## TASK BRIEF:
Please list all lines of the material below in which the string "either" occurs.
↓↓↓
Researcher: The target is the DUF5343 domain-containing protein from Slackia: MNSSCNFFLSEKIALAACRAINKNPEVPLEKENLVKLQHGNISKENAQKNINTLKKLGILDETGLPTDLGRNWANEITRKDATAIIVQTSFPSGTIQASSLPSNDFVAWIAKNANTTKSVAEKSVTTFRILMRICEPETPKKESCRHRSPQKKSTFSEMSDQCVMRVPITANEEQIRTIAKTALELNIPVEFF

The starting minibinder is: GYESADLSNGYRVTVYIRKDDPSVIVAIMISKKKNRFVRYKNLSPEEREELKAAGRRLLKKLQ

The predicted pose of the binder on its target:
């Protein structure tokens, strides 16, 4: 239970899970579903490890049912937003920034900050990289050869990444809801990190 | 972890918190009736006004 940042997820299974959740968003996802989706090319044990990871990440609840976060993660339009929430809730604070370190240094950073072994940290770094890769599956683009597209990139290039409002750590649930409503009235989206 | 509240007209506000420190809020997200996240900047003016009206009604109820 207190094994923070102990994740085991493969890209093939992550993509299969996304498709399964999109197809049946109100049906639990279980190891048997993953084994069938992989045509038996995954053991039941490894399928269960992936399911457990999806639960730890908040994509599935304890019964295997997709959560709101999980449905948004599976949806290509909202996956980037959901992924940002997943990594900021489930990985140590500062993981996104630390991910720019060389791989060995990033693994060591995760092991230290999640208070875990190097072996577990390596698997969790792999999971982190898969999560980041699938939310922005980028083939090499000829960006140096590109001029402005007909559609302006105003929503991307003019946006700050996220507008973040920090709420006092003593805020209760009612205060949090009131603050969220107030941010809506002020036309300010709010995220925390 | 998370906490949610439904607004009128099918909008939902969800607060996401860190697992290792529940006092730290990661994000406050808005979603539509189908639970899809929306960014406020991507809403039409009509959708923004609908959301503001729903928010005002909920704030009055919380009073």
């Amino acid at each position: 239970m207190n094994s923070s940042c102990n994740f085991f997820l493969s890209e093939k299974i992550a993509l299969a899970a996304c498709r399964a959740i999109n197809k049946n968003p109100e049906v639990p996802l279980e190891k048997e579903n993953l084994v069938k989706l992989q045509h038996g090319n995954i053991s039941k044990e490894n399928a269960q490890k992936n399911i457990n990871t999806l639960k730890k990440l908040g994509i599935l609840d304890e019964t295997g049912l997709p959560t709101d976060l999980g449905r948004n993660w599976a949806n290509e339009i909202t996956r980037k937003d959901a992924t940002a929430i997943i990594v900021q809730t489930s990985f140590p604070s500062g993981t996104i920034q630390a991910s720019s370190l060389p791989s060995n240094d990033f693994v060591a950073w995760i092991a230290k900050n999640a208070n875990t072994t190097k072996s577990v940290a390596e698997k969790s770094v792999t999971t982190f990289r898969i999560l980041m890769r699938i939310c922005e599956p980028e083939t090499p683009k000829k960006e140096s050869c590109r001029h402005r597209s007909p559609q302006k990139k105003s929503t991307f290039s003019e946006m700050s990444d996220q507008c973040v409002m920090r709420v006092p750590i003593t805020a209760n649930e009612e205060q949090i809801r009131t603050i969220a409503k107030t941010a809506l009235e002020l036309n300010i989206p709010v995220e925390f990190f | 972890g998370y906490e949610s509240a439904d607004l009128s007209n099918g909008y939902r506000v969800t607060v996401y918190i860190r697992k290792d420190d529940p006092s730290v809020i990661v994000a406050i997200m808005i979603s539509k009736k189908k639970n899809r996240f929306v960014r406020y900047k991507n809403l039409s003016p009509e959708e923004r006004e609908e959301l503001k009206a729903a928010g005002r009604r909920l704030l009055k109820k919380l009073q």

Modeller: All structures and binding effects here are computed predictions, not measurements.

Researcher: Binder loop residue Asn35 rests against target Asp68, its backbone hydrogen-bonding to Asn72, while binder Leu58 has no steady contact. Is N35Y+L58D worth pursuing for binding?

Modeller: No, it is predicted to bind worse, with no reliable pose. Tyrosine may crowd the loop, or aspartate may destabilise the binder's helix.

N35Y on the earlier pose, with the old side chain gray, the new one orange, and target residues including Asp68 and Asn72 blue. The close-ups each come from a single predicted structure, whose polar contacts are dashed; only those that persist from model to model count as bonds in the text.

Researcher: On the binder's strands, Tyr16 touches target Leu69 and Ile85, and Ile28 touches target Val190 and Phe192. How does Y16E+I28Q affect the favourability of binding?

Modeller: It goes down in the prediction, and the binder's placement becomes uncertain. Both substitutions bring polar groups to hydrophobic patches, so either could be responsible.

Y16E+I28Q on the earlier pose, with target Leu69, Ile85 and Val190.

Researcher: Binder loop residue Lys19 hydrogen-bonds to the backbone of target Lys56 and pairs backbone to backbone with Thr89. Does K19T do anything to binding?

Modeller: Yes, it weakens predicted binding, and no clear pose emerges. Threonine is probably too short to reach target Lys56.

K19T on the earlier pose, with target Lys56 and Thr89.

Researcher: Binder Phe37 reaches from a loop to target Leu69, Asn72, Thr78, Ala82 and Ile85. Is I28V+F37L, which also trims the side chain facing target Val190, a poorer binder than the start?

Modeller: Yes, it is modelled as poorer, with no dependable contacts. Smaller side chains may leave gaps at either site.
↑↑↑
## THE COMPLETED TASK:
Modeller: It goes down in the prediction, and the binder's placement becomes uncertain. Both substitutions bring polar groups to hydrophobic patches, so either could be responsible.
Modeller: Yes, it is modelled as poorer, with no dependable contacts. Smaller side chains may leave gaps at either site.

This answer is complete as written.